__EXERCISE PROMPT__
What should be copied is the stretch of entries below from the line with "Design 1. With" up to and including the line with "H49F and F50N", exactly and without images.

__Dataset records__

════

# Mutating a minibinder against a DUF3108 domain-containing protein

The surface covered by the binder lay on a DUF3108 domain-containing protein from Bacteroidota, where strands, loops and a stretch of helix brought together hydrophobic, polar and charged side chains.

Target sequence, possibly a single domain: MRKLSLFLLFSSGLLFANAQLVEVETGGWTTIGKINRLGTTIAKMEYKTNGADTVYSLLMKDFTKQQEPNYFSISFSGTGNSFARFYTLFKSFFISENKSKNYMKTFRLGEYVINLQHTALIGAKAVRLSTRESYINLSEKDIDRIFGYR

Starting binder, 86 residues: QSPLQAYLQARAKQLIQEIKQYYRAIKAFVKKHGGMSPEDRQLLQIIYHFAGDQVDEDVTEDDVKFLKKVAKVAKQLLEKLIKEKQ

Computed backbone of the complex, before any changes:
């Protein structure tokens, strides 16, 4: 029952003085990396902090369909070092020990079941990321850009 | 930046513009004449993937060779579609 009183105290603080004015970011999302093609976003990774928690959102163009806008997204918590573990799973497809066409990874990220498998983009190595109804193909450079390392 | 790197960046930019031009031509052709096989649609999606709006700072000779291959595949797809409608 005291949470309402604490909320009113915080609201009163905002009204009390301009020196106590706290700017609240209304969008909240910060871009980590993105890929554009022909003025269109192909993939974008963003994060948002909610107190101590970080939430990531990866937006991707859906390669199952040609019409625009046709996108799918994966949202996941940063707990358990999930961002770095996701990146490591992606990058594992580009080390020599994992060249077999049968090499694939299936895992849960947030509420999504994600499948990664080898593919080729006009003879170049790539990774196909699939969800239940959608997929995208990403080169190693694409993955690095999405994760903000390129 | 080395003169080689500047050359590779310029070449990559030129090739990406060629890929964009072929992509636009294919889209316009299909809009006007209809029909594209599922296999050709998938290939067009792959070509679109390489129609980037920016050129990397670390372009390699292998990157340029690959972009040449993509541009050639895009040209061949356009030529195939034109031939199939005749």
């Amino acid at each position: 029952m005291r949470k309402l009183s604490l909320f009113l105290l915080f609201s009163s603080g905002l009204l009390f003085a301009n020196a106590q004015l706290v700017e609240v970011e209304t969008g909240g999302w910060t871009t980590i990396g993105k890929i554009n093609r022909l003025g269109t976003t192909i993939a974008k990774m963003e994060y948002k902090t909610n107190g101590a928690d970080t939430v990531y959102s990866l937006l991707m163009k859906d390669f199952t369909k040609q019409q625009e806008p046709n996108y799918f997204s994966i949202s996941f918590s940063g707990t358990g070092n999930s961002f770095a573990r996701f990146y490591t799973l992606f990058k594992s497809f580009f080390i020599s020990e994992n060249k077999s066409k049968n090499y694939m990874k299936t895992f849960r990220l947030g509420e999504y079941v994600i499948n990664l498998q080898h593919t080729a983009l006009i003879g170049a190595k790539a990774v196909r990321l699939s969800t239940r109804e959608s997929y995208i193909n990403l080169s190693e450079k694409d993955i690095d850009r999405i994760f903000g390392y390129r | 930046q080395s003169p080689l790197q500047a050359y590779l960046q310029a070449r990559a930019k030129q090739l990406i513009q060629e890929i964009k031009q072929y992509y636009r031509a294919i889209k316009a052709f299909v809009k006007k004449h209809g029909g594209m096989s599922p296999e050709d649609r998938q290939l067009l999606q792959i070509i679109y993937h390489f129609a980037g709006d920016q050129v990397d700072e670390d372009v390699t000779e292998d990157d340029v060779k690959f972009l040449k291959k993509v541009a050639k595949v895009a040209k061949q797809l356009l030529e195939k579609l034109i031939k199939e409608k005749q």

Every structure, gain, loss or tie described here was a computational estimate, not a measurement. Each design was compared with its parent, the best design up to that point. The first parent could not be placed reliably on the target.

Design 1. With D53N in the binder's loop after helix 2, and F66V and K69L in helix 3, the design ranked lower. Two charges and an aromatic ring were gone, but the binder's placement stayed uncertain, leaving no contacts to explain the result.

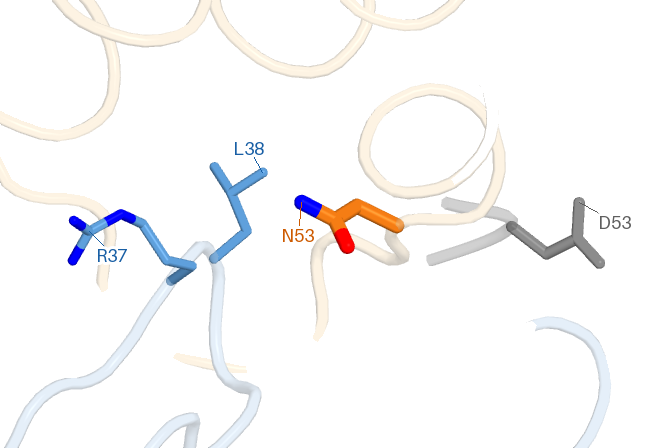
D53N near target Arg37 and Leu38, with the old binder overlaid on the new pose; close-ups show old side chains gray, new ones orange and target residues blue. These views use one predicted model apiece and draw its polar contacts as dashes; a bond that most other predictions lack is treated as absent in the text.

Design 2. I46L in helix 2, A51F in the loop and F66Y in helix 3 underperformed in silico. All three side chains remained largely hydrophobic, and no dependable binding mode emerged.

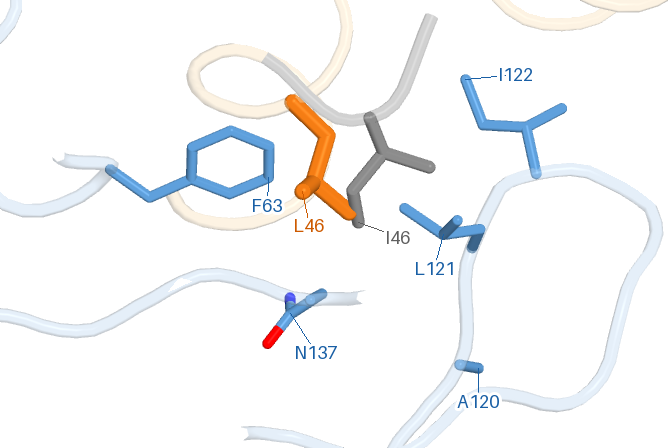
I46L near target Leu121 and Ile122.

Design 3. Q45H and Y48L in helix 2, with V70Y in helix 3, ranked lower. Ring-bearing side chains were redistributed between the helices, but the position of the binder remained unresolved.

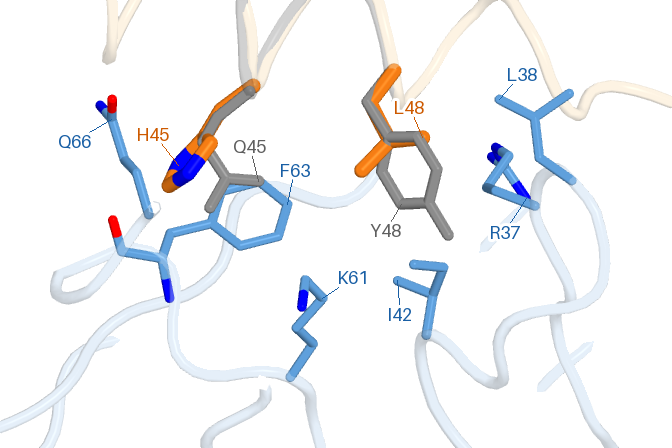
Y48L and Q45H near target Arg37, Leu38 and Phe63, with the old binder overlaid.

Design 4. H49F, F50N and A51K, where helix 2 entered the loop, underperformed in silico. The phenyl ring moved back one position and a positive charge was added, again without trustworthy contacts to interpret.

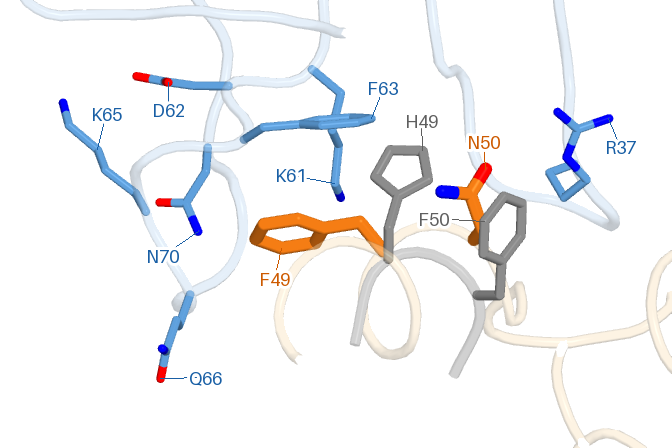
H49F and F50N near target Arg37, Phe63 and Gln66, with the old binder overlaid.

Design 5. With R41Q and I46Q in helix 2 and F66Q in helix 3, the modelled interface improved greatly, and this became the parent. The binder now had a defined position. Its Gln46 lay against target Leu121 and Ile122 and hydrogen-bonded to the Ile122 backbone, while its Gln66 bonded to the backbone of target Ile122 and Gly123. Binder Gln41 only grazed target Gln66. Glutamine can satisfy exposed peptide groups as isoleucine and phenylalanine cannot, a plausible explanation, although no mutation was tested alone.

════

__RESULT OF THIS TASK__
Design 1. With D53N in the binder's loop after helix 2, and F66V and K69L in helix 3, the design ranked lower. Two charges and an aromatic ring were gone, but the binder's placement stayed uncertain, leaving no contacts to explain the result.

D53N near target Arg37 and Leu38, with the old binder overlaid on the new pose; close-ups show old side chains gray, new ones orange and target residues blue. These views use one predicted model apiece and draw its polar contacts as dashes; a bond that most other predictions lack is treated as absent in the text.

Design 2. I46L in helix 2, A51F in the loop and F66Y in helix 3 underperformed in silico. All three side chains remained largely hydrophobic, and no dependable binding mode emerged.

I46L near target Leu121 and Ile122.

Design 3. Q45H and Y48L in helix 2, with V70Y in helix 3, ranked lower. Ring-bearing side chains were redistributed between the helices, but the position of the binder remained unresolved.

Y48L and Q45H near target Arg37, Leu38 and Phe63, with the old binder overlaid.

Design 4. H49F, F50N and A51K, where helix 2 entered the loop, underperformed in silico. The phenyl ring moved back one position and a positive charge was added, again without trustworthy contacts to interpret.

H49F and F50N near target Arg37, Phe63 and Gln66, with the old binder overlaid.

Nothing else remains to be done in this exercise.